Whether the opera’s revenue streams will be enough to meet all of its needs is “exactly the question that I’m facing every day,” Meya said.

“In our 64-year history, we have never had an operating deficit with one exception, and that was in 1967 and 1968, when the theater burned down,” he said. “It was a result of that fire that we did have an operating deficit in that year. But in all of the remaining 60 some years of being in existence, the Santa Fe Opera has never had an operating deficit. So our hope and our every effort day to day as we move through this summer is to make sure that we can close our books with a balanced budget.”

An uncertain future

Even as Meya works to balance the books by Sept. 30, the end of the opera’s fiscal year, the future of the opera — a close-quarter operation — remains unknown amid restrictio­ns on mass gatherings and social-distancing requiremen­ts.

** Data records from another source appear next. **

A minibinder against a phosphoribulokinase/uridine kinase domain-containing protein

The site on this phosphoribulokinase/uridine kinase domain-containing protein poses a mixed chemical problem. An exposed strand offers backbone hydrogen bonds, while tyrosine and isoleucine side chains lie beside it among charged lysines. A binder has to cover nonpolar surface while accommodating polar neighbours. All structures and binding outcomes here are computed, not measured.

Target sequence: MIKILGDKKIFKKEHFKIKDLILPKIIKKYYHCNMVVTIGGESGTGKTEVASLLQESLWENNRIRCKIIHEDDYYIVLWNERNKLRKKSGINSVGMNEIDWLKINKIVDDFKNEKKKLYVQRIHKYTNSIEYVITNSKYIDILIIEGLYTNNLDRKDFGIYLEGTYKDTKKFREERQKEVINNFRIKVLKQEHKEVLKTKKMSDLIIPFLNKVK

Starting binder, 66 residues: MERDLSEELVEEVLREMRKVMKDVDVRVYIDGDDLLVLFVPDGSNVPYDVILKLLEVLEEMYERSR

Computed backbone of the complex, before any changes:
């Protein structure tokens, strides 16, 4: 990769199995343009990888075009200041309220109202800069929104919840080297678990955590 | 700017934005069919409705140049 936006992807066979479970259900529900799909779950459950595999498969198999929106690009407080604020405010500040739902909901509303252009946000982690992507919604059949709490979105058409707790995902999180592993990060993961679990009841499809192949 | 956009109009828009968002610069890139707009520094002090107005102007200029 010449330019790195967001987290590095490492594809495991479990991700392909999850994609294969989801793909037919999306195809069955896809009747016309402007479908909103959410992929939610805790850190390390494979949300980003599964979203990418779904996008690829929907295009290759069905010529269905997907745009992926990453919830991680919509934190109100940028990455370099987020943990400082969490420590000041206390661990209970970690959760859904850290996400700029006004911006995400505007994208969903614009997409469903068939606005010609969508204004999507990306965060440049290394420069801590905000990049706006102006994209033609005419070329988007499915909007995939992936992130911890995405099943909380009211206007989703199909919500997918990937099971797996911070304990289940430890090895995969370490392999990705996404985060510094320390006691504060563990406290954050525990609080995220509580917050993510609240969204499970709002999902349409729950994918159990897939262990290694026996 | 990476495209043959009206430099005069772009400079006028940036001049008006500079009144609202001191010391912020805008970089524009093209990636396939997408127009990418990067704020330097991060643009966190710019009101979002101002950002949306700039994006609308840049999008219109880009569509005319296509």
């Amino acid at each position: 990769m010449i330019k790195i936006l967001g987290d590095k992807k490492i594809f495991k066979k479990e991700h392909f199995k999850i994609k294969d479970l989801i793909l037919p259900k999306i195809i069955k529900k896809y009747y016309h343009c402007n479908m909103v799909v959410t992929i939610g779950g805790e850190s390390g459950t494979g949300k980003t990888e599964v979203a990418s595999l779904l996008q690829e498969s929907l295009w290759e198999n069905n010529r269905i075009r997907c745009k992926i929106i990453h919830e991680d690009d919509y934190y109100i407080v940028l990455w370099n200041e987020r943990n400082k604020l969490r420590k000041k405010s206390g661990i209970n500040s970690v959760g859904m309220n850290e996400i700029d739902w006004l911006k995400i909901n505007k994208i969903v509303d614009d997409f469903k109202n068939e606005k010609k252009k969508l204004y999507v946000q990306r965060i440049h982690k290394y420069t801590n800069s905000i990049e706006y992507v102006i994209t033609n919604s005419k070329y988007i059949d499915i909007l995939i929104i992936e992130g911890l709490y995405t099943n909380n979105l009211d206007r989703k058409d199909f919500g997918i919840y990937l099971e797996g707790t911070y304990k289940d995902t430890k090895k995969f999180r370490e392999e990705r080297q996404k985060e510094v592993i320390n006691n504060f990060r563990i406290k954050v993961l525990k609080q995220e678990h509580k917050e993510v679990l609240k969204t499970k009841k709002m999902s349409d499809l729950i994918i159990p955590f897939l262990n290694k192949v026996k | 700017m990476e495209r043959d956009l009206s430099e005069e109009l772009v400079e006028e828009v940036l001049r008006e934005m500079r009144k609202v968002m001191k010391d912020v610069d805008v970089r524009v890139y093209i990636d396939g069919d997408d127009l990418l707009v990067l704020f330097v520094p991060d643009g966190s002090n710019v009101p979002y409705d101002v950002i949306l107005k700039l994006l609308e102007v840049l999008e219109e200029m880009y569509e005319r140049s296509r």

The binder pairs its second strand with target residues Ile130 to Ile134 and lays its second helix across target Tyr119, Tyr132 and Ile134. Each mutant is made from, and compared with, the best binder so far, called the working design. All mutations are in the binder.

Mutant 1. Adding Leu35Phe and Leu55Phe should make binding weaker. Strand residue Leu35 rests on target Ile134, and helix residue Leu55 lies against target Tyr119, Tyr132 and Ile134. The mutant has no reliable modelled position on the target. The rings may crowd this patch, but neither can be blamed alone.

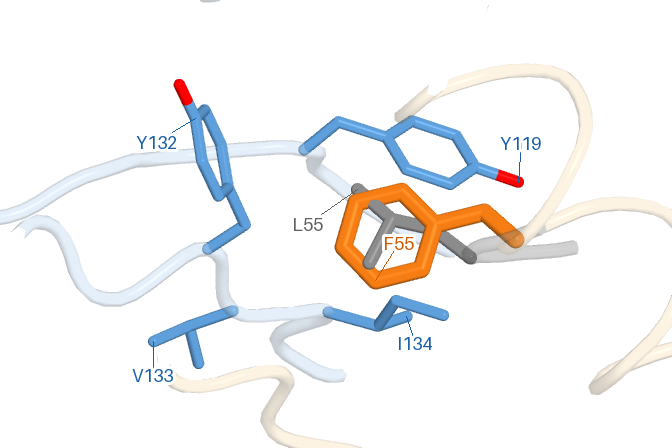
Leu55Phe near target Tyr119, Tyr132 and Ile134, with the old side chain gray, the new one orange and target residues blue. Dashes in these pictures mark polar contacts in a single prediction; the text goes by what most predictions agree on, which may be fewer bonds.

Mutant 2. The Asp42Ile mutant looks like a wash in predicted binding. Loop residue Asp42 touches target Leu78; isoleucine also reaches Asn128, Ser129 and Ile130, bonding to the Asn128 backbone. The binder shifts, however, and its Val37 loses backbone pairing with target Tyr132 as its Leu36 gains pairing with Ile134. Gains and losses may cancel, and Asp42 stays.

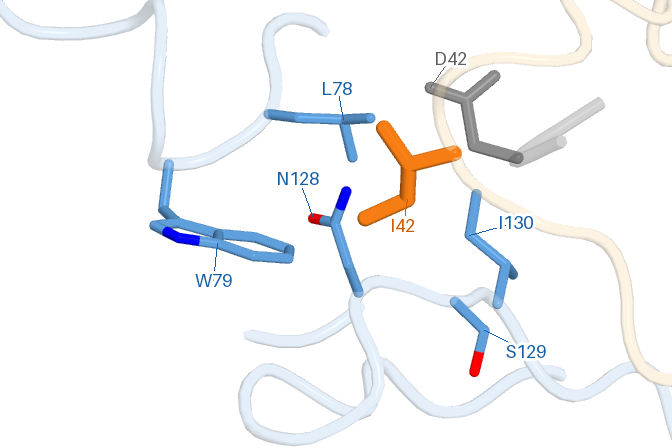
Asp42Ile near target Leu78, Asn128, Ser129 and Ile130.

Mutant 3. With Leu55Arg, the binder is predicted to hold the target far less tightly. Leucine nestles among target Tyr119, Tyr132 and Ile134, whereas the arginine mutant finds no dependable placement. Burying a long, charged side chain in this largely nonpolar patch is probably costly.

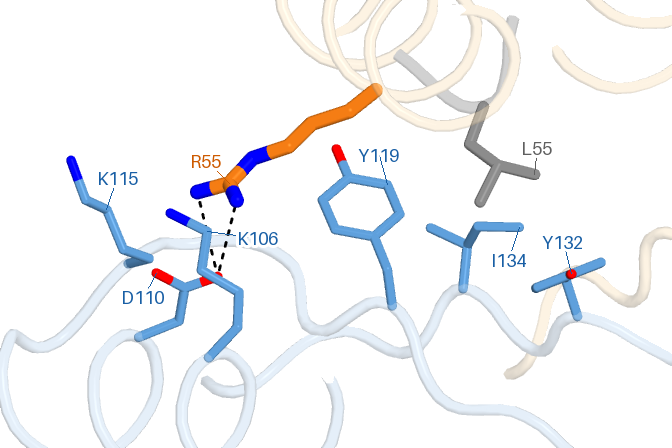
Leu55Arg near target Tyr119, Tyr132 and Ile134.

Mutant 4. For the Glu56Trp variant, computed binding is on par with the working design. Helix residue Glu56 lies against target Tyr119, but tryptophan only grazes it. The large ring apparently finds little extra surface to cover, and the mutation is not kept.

“I think it’s too soon to hypothesiz­e or prognostic­ate about the future with regard to the pandemic,” he said. “But that having been said, I do think that time is somewhat on our side now that we’ve crossed this terrible hurdle of having to face this tragedy of canceling the 2020 season. But the fact that we are over a year off from our next season, God willing, I hope that either a vaccine or some kind of medical treatment is readily available so that we will be able to have a fullfledge­d 2021 season.”

Meya said sanitation measures and requiring face coverings if such an order is still in effect, among other precaution­s, will be “absolutely essential.”

“But one of the things that is in our favor is that we are an outdoor venue,” he said. “For other theaters that are in closed quarters, the perception and the reality of one’s safety is very different from being in an open air theater with open sides and fresh air and the advantages that come with that.”

The opera’s summer season, which was scheduled to run July 3 to Aug. 29, featured five main stage production­s and 37 performanc­es, including the world premiere of an operatic version of David Henry Hwang’s play M. Butterfly.

Meya said the opera had bought all the materials and started building three of the five production­s.

“Those sets were nearing 90 percent completion, so we already made a significan­t investment in the production­s that were supposed to be on our stage this year,” he said, adding that constructi­on on two of the sets will be completed this year while the third will be stored in a trailer.